[Try it]: Starting at the line that holds "E104L near target", transcribe every line to the end of the data exactly; include no other lines.

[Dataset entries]
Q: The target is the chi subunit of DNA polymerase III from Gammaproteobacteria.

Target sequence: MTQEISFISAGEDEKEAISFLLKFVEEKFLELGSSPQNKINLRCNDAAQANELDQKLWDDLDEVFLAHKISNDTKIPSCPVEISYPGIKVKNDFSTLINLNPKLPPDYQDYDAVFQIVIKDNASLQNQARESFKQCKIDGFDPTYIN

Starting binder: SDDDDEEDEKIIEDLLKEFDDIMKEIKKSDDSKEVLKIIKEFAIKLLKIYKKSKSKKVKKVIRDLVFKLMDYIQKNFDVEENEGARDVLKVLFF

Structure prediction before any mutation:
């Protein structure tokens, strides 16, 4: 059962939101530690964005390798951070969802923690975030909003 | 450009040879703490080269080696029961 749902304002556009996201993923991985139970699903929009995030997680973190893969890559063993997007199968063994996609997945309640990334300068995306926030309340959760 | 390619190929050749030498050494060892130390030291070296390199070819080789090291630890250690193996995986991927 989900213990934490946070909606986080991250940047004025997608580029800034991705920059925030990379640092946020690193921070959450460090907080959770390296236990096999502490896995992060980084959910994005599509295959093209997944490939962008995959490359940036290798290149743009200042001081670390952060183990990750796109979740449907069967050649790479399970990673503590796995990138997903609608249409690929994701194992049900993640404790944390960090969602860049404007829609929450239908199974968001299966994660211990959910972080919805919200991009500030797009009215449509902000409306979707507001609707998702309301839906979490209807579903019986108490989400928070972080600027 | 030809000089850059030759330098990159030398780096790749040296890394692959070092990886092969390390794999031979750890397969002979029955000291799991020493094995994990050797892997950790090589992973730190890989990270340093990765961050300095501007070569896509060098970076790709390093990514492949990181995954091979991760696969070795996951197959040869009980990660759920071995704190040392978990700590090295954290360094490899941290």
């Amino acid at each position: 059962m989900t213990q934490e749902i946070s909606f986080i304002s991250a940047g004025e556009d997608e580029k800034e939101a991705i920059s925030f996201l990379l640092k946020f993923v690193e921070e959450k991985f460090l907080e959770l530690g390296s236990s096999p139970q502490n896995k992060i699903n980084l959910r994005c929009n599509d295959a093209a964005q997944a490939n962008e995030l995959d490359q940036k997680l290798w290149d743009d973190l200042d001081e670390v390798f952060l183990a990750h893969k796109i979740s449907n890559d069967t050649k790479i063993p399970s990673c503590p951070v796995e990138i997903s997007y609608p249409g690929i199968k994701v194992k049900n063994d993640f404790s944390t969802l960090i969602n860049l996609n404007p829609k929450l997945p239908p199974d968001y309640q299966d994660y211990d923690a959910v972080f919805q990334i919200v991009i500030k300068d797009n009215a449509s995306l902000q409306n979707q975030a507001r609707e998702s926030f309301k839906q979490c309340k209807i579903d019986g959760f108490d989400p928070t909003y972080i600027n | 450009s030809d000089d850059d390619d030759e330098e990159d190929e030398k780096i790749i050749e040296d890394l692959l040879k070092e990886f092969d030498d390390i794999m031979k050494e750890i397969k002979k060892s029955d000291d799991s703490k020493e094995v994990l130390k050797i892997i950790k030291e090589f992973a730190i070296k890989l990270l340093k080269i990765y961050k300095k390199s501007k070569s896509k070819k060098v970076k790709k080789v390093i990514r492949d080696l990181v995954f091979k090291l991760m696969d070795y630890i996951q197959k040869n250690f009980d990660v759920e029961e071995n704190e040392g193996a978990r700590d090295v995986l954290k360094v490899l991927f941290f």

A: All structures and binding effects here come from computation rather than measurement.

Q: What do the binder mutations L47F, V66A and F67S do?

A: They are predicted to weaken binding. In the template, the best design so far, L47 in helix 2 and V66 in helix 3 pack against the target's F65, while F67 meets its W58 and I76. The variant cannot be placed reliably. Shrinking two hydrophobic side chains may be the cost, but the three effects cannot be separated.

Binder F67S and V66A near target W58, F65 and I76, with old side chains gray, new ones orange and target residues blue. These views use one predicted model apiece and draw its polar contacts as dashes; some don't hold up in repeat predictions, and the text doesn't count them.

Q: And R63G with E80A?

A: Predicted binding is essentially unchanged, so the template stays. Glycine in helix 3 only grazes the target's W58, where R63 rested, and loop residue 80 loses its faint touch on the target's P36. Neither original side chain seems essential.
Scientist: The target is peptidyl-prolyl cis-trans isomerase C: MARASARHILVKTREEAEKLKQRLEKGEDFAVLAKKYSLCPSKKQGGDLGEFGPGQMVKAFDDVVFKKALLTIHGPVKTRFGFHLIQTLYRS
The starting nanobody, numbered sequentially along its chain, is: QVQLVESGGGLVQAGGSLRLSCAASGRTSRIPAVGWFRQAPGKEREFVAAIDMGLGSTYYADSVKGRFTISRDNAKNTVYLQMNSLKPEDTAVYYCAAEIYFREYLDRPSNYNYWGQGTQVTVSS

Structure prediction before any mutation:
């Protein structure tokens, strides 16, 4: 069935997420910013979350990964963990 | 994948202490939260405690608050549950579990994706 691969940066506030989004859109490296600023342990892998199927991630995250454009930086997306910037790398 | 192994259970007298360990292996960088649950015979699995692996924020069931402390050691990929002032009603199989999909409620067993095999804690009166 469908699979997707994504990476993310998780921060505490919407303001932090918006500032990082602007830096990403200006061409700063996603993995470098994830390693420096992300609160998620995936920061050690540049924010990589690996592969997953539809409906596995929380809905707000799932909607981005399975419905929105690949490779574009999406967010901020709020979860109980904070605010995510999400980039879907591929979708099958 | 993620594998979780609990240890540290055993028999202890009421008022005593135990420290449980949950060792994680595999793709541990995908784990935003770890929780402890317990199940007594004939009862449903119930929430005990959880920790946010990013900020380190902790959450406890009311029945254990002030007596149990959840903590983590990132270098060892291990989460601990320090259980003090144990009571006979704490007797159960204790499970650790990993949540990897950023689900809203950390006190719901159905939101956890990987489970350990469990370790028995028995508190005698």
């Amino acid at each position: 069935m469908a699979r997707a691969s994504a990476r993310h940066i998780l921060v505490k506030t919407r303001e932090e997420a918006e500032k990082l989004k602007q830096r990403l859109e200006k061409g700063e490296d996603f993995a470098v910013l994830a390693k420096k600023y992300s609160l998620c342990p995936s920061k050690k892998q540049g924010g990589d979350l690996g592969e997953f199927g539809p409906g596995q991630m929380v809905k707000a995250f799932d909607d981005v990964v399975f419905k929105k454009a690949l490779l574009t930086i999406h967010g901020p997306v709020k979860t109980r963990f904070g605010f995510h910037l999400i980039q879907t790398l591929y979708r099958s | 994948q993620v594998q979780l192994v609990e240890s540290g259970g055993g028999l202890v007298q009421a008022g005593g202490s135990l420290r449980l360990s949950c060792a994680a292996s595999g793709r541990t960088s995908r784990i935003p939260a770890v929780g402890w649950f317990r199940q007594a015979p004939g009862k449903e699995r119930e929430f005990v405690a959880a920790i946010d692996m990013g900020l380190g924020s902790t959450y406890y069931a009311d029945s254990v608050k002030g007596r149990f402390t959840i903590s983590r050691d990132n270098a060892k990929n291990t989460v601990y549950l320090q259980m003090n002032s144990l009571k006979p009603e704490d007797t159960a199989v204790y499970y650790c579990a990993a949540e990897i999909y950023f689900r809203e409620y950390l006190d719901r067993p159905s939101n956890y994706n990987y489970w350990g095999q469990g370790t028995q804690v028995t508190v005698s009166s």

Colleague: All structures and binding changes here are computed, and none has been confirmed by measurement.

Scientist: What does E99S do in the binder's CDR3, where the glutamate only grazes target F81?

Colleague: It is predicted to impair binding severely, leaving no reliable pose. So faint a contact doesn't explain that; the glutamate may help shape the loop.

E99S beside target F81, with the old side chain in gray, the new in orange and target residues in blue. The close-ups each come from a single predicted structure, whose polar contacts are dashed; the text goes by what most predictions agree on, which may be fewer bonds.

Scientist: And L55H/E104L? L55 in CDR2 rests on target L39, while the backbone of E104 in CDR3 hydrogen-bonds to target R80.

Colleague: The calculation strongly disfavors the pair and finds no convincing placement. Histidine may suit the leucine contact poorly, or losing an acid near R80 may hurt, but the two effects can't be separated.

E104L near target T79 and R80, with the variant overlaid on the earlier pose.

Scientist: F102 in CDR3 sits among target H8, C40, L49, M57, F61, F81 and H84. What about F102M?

[Task answer]:
E104L near target T79 and R80, with the variant overlaid on the earlier pose.

Scientist: F102 in CDR3 sits among target H8, C40, L49, M57, F61, F81 and H84. What about F102M?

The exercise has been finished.